Gurdon Brewster has announced his retirement as Cornell's Episcopal chaplain, a position he has held longer than any university Episcopal chaplain in the country.
Brewster said he will continue to serve as chaplain until the appointment of an interim priest or full-time chaplain, a process that may take six months to a year.
Brewster was appointed Episcopal chaplain at Cornell in 1969 after having served four years as assistant, then, acting chaplain to the Rev. Richard B. Stott, who died in 1968.
"This is about the most difficult decision I have ever made," Brewster said in a Feb. 7 notice to the Episcopal congregation at Cornell. "For some time, now, I have felt the Spirit tugging at my heart to do the many things I feel called to do at this time in my life."
Brewster attended Union Theological Seminary from 1959 to 1962 and received a masters in divinity. He received a second Masters in Sacred Theology from Union in 1971. Prior to his work at Cornell, he served as assistant minister to the Rev.Martin Luther King Jr. and Sr. in 1961 and again in 1966. He was ordained in 1962, the year he married Martha Anne Klippert, and they both served at the Madras Christian College, Madras, India.
During Brewster's 34-year ministry here, 34 people have entered seminary from the Episcopal Church at Cornell and were ordained. He has delivered more than 1,500 sermons, celebrated the marriages of innumerable couples and worked with many students and faculty over the years.

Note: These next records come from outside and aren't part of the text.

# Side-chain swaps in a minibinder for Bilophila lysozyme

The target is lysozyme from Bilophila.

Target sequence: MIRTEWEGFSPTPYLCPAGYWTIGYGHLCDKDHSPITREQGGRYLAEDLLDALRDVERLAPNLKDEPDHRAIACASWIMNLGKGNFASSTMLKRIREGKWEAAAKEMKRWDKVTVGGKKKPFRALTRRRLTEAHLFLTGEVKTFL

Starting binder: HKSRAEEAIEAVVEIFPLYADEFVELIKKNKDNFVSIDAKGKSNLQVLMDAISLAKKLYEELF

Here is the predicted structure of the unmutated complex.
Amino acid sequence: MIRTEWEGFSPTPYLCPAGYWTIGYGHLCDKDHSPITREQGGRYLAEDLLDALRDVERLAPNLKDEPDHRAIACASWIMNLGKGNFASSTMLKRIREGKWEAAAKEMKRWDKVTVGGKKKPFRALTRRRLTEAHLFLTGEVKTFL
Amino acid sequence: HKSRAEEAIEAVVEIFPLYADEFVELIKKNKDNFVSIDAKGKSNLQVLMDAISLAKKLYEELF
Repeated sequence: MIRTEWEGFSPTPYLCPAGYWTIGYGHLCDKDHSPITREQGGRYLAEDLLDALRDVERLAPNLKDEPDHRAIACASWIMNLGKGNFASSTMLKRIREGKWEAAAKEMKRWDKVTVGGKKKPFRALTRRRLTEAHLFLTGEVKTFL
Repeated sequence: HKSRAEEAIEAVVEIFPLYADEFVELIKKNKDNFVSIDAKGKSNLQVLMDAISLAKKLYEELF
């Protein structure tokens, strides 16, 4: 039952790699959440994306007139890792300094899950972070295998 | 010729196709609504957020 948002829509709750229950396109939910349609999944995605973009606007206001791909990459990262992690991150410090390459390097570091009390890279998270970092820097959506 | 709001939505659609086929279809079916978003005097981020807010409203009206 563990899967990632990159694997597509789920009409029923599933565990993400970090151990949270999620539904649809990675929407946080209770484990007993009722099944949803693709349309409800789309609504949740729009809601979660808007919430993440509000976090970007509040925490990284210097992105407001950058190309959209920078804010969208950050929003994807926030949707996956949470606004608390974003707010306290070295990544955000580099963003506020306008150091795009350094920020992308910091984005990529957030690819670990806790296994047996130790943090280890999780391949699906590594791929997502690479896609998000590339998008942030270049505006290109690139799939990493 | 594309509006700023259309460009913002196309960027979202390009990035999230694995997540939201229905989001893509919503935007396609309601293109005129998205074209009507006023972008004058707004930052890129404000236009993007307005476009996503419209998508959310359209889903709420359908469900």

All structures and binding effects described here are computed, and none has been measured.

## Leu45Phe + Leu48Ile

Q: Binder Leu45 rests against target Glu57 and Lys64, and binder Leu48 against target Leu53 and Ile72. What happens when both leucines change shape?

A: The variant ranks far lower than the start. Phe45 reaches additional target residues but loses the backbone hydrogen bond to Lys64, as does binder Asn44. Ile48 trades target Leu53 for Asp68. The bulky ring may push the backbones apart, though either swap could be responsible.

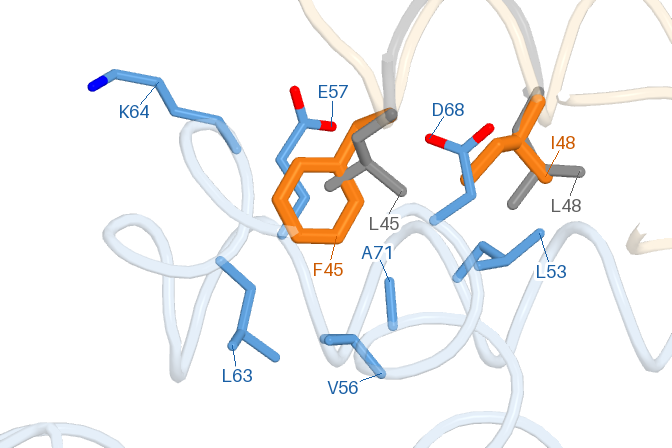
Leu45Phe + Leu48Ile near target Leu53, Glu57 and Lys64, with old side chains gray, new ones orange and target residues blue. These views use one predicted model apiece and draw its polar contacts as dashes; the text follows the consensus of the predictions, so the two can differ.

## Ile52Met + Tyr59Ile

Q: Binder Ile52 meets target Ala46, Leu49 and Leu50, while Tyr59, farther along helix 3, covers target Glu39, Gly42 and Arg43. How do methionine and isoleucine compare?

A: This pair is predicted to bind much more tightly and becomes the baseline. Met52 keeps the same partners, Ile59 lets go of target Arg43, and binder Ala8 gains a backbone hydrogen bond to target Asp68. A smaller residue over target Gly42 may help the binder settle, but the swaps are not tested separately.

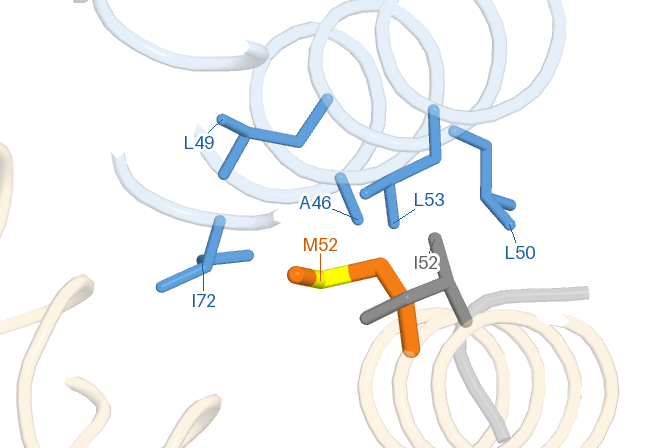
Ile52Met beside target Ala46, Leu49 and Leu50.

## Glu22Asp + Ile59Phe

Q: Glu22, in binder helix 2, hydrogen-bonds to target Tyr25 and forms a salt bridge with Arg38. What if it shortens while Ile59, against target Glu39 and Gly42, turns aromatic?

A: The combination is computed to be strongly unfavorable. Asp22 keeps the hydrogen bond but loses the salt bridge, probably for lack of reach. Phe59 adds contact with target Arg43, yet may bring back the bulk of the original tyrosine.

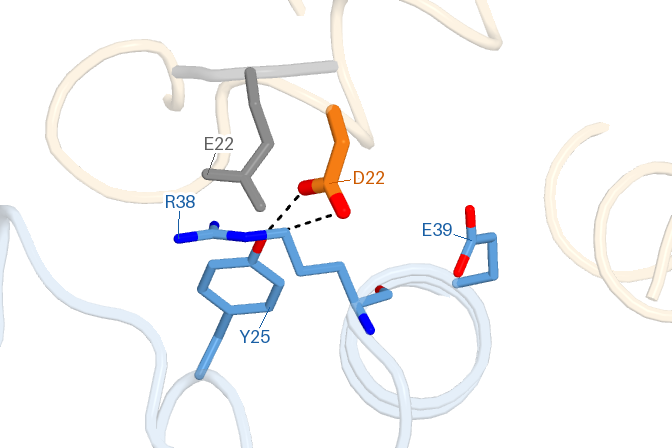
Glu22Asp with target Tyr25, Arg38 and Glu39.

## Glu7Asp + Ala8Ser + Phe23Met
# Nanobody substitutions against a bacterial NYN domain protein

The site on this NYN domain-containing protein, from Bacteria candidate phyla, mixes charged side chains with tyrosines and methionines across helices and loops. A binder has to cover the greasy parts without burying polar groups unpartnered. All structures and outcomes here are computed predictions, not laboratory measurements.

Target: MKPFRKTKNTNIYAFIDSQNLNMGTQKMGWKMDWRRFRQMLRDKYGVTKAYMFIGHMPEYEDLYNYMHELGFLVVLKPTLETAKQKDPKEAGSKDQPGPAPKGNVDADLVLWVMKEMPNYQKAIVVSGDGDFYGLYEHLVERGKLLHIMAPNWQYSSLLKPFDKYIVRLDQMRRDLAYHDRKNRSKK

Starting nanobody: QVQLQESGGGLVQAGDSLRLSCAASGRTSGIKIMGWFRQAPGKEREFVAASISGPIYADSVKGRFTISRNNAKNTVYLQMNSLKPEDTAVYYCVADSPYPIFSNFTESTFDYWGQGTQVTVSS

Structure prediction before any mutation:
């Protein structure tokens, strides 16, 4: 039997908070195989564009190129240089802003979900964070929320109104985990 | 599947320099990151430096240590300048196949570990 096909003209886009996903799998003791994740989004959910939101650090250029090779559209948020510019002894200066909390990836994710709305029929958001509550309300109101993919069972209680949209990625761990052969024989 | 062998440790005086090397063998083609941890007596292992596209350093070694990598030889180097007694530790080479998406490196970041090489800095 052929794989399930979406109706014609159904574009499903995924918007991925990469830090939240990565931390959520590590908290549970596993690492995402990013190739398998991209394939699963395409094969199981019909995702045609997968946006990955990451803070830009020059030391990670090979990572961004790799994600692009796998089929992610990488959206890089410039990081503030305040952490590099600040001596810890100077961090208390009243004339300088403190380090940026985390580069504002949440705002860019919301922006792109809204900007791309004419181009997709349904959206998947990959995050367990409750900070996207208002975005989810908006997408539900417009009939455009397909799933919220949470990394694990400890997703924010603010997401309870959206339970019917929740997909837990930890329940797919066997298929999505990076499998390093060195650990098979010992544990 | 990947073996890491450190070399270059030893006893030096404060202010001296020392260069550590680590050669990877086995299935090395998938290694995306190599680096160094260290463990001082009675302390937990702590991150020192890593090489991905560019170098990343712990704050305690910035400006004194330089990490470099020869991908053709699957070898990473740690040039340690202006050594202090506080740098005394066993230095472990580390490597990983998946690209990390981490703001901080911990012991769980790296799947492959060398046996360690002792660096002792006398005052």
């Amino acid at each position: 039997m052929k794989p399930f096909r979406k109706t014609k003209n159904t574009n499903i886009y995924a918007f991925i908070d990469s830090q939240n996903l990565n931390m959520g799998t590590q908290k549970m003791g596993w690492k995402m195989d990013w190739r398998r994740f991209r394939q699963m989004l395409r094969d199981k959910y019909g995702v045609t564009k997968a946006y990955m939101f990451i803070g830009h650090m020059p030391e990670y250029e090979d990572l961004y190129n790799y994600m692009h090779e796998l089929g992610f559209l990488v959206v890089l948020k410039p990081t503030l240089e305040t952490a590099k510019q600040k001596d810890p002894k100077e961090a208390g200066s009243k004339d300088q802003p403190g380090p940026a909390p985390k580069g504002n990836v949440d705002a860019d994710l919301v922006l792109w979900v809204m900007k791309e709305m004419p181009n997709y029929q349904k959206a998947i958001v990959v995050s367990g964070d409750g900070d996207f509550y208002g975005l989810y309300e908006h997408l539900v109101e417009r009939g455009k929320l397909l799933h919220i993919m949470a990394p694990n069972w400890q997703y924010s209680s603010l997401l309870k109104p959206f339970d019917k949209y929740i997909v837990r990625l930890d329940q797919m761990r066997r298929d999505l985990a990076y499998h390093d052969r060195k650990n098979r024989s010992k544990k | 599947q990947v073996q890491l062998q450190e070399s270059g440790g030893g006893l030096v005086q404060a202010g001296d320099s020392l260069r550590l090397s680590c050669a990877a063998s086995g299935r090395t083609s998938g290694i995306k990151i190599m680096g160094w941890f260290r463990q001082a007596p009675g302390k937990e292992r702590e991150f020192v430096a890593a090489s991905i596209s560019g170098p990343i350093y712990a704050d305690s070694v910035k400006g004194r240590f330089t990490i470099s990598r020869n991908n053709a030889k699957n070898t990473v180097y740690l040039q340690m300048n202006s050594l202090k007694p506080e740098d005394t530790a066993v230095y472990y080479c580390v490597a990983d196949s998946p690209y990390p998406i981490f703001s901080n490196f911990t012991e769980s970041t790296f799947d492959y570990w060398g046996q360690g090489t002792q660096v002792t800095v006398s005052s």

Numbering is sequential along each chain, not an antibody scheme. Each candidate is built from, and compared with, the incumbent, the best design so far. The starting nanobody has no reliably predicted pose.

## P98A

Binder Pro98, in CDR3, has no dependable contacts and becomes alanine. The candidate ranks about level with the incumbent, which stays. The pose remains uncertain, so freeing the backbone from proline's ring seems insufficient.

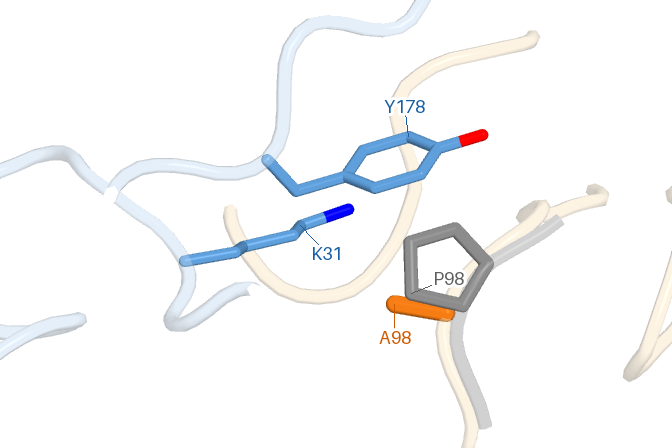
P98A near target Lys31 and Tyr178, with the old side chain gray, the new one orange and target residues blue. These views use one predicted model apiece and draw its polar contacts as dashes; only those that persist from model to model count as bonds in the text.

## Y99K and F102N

With Brewster's guidance, the Episcopal Church at Cornell became financially independent, as its endowment rose from $3,000 in 1970 to $200,000 in 1998. In 1995, he helped secure a $250,000 grant from the Episcopal Church Foundation, development funds which Brewster administers to 20 chaplaincies around the country.
Off campus, Brewster and his wife established the Stuart Little Cooperative, a living center for eight students on Buffalo Street. He also organized the Ithaca Freedom Rides from 1985 to 1989, trips which took high school and college students along the Freedom Trail in Alabama, from Birmingham to Selma to Montgomery, ending with a workshop on non-violence at the Martin Luther King Jr. Center in Atlanta.
Brewster also is an accomplished sculptor, his most notable work a bronze portrait of theologian Reinhold Niebuhr in the Union Theological Seminary library. Another bronze, of the Rev. Stott, graces the Episcopal office at Anabel Taylor Hall.